Astra Industries adheres to Corporate Governance practices set by the provisions of the Corporate Governance Regulations issued by Capital Market Authority (CMA) of the Kingdom of Saudi Arabia, the Companies law and Astra Industries  Articles of Association.

In its Articles of Association, Astra Industries establishes the mechanism for a sound corporate governance system that improves strategy, performance, compliance and accountability in line with  international best practices.
Astra Industries is diligent in its approach to reporting financial results and its ongoing communication with investor community, as well as fulfilling its disclosure obligations.

The Board of Directors and its committees like Audit, Nomination & Remuneration and Performance & Investment committees continuously support strong corporate governance practices and regularly review the effective implementation of corporate governance practices.

i. Audit Committee

The Audit committee plays a key role with respect to the integrity of the Company’s financial information, systems of internal control, and the legal and ethical conduct of management and employees.

The Audit committee oversees the internal audit function and submits the recommendations to the Board of Directors concerning the appointment, dismissal or fee determination of public accountants. It oversees the work of public accountants and assesses the auditing strategy. It further evaluates and recommends on the accounting policies adopted to the Board of Directors

ii. Nomination and Remuneration Committee
In accordance with CMA requirements, Astra Industries has constituted a Nomination and Remuneration committee.

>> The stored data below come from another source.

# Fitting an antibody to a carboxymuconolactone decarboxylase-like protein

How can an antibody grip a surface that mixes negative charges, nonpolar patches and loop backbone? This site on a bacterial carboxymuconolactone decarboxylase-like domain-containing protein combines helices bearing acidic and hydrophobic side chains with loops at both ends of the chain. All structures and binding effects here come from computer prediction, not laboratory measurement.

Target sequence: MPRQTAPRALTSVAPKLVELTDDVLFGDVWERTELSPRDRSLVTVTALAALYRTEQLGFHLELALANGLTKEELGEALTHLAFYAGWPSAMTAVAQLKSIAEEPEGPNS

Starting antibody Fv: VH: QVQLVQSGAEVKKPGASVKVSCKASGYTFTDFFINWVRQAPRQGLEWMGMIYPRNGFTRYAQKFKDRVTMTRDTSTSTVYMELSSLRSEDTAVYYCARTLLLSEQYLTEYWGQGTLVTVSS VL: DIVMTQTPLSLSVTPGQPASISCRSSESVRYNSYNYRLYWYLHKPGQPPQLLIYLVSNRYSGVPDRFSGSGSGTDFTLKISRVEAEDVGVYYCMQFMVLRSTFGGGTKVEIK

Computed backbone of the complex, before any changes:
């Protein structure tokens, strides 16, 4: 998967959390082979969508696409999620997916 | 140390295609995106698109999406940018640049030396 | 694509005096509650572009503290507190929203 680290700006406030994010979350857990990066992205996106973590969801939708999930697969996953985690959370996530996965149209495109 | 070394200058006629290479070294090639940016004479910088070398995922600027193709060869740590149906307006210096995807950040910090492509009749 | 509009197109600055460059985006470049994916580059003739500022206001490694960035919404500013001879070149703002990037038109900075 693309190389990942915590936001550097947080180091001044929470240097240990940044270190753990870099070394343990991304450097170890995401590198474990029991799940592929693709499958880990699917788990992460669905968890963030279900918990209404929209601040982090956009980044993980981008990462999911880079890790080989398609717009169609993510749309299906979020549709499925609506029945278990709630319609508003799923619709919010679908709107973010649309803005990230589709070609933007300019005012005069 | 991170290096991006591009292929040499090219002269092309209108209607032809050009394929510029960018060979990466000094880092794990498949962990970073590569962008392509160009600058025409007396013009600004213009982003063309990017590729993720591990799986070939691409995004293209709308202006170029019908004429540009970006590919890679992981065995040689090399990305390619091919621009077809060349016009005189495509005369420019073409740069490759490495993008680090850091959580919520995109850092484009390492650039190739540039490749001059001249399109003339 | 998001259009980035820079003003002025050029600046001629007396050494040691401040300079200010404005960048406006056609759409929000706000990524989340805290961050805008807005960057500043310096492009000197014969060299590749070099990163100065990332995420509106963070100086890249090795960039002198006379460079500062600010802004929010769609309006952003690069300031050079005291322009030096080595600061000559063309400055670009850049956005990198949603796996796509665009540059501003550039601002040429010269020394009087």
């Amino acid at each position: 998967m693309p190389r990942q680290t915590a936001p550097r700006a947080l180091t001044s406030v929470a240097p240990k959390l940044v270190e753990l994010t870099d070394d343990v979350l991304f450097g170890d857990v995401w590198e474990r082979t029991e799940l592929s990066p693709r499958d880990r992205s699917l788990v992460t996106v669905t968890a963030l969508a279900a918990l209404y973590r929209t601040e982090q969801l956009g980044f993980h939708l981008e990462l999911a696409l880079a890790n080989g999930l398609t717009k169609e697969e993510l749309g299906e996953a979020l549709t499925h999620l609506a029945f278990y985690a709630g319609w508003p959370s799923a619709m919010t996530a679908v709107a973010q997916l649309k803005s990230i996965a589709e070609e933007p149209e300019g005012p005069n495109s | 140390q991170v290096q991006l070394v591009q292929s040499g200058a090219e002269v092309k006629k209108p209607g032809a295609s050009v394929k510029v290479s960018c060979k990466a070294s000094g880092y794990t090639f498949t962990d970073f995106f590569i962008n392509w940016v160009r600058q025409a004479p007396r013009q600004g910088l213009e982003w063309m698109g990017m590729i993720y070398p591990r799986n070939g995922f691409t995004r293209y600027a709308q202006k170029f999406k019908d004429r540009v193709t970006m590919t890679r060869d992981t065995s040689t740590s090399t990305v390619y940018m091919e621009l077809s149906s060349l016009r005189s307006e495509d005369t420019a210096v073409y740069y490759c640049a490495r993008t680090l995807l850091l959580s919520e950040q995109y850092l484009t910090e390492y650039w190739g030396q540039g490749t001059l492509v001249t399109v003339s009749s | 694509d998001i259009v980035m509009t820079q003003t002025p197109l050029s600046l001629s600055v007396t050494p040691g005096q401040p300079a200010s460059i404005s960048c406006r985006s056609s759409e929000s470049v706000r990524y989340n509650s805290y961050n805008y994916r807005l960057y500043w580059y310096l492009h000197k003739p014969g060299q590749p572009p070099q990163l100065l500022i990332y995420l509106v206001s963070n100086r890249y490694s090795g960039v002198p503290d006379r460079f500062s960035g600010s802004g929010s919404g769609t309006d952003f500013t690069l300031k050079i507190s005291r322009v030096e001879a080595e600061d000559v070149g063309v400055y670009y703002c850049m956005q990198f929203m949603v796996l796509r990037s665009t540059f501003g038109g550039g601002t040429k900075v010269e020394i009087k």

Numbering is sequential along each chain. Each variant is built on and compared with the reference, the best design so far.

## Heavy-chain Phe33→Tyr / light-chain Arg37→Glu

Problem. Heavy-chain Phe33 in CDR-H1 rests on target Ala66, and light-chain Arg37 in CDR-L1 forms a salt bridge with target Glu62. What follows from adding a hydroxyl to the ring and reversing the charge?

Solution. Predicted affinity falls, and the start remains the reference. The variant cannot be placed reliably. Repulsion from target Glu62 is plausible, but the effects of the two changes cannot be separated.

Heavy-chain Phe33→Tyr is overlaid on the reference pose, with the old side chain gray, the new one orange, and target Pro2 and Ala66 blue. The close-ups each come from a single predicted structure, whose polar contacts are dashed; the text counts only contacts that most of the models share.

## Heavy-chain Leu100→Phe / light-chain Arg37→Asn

The Nomination and Remuneration committee looks after the appointment, composition, capacity and remuneration of Board of Directors and senior management of the Company. In fulfilling this role, the committee ensures the directors and management of the Company are able to run the business in the best interest of the Shareholders. It also ensures that the remuneration paid to the directors and senior management is appropriate for the roles performed.

iii. Performance and Investment Committee
It is the most active committee of Astra Industries which schedules eight meetings per year to monitor the performance, set directives and approves investments within the guidelines and authorities granted by the Board of Directors.

The Performance and Investment committee approves the performance measurement mechanism to monitor the performance of senior management of Astra Industries corporate office and subsidiaries. It reviews on a quarterly basis, the performance of Astra Industries senior management versus the agreed targets and decide the corrective measures if required. It also reviews and prioritizes new investment opportunities and sets evaluation criteria.